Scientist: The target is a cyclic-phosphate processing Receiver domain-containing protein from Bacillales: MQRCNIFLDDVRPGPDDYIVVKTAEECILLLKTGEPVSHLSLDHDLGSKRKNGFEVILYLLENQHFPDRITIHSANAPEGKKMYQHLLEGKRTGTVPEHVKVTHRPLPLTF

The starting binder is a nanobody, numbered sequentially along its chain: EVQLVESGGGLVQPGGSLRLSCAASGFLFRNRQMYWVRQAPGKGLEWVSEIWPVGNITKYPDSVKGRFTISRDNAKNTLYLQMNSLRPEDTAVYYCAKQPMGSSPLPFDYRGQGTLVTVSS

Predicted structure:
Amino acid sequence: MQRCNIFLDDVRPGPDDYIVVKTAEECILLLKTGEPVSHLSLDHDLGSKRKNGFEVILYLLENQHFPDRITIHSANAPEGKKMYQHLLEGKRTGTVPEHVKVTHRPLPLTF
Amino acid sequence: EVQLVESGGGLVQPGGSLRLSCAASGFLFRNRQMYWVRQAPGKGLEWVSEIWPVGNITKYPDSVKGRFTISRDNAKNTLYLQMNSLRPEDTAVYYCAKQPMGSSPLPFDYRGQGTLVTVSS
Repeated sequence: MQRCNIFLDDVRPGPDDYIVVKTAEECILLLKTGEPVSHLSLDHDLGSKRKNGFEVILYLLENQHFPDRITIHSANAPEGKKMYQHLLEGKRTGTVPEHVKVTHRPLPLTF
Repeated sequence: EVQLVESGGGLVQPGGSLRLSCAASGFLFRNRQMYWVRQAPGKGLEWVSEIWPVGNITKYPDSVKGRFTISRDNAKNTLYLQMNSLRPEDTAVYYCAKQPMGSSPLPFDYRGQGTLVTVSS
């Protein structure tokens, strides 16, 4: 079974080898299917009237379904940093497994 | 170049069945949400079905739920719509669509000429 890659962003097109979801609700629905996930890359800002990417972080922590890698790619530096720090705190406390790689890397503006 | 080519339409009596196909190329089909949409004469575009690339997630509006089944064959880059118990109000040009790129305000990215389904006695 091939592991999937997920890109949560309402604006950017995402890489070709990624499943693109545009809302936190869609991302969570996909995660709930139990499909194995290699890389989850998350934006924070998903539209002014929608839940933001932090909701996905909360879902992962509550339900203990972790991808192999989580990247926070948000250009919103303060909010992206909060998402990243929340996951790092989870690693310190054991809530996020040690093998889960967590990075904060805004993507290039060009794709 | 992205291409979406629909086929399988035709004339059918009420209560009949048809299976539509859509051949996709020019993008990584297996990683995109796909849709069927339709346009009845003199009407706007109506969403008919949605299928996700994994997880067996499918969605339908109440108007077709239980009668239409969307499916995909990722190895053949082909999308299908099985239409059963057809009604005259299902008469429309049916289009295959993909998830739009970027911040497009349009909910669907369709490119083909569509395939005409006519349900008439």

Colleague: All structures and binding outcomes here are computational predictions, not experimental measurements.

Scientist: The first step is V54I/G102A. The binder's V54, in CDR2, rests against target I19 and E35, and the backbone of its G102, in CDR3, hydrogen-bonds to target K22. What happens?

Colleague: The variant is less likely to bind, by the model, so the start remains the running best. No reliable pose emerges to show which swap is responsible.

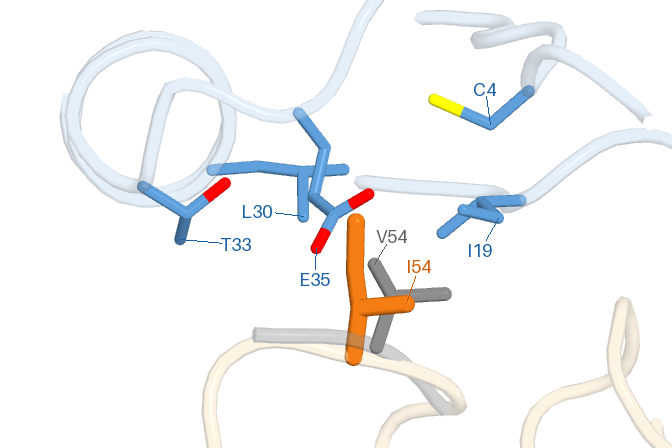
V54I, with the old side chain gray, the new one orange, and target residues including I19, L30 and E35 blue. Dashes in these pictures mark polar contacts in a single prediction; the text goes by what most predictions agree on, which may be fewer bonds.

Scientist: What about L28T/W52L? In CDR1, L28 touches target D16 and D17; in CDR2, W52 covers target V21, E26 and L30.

□ □ □ □

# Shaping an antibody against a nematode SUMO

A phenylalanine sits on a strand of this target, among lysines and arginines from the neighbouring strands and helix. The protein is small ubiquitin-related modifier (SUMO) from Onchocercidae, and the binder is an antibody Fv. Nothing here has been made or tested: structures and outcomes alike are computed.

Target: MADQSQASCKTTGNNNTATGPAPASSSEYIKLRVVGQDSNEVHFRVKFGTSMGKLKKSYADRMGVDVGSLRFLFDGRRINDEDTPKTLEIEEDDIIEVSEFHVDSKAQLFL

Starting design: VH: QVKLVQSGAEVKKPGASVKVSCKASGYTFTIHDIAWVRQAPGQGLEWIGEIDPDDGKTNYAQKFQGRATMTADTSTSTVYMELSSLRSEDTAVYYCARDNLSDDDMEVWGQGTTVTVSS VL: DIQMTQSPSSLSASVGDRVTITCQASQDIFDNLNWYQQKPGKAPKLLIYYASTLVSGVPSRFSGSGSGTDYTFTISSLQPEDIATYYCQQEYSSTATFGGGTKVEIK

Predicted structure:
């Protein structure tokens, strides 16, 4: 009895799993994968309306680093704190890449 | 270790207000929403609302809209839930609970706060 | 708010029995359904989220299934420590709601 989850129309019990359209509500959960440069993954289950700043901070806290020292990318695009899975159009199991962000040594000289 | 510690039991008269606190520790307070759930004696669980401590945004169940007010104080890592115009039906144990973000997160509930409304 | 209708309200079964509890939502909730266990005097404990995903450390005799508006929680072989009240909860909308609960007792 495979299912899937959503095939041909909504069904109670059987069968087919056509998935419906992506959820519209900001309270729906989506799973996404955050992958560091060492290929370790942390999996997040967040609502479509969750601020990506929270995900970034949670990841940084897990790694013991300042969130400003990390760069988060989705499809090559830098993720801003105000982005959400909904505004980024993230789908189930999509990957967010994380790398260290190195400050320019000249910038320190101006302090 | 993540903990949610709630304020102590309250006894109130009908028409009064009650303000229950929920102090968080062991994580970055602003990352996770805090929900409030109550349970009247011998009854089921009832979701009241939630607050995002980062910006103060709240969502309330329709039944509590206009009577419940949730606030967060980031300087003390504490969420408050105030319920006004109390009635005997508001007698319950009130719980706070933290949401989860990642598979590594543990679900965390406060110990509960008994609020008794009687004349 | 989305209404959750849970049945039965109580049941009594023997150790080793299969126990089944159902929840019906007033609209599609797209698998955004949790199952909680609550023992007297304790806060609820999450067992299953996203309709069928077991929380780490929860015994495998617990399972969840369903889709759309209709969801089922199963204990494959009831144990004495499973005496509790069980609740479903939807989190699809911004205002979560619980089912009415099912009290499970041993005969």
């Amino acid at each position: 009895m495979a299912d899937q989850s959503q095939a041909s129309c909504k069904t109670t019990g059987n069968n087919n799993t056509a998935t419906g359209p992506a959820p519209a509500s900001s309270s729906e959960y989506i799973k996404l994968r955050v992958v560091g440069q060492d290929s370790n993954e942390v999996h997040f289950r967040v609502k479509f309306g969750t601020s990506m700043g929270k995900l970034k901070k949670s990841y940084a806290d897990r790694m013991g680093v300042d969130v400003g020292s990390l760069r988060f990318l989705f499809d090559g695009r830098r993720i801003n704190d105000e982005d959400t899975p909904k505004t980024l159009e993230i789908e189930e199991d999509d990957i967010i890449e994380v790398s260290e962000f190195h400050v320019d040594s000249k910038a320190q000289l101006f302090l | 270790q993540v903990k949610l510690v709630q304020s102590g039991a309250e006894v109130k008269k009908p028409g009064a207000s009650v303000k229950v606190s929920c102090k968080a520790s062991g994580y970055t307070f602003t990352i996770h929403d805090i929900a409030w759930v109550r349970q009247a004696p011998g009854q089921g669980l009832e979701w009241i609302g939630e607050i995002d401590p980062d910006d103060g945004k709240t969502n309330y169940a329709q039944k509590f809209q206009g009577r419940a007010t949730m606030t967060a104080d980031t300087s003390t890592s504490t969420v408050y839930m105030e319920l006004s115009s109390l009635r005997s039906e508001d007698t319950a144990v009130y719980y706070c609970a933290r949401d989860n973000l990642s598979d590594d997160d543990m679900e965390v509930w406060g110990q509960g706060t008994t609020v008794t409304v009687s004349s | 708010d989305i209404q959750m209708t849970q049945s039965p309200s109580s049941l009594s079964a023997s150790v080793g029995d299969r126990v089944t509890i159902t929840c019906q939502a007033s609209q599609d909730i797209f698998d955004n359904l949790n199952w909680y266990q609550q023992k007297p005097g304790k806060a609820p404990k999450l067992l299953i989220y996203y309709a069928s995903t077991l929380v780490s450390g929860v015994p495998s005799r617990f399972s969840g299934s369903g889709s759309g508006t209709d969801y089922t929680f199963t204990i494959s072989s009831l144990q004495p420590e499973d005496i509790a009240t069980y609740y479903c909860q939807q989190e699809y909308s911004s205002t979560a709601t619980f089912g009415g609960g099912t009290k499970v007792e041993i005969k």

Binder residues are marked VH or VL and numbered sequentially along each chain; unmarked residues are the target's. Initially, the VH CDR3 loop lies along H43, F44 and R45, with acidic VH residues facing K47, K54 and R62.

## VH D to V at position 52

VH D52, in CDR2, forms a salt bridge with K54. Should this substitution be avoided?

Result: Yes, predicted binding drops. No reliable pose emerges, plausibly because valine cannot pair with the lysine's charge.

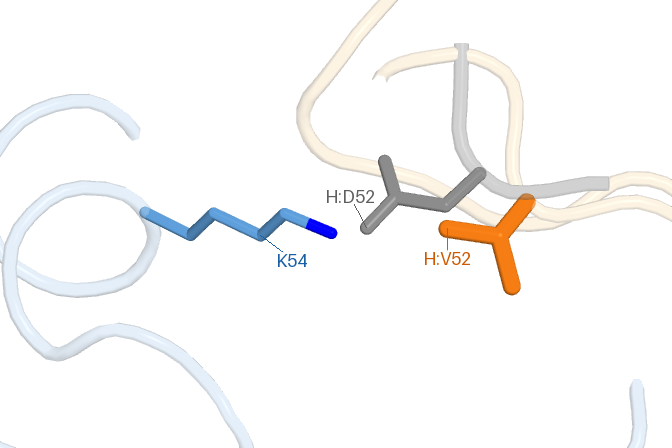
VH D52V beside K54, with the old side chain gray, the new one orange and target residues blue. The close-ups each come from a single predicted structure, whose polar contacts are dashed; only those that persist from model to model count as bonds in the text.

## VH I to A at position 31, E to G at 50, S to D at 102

□ □ □ □

◆ Task item
Output only the stretch above from the line with "Result: Yes, predicted" through the line with "## VH I to A", reproduced exactly. Exclude pictures.

◆ Reply
Result: Yes, predicted binding drops. No reliable pose emerges, plausibly because valine cannot pair with the lysine's charge.

VH D52V beside K54, with the old side chain gray, the new one orange and target residues blue. The close-ups each come from a single predicted structure, whose polar contacts are dashed; only those that persist from model to model count as bonds in the text.

## VH I to A at position 31, E to G at 50, S to D at 102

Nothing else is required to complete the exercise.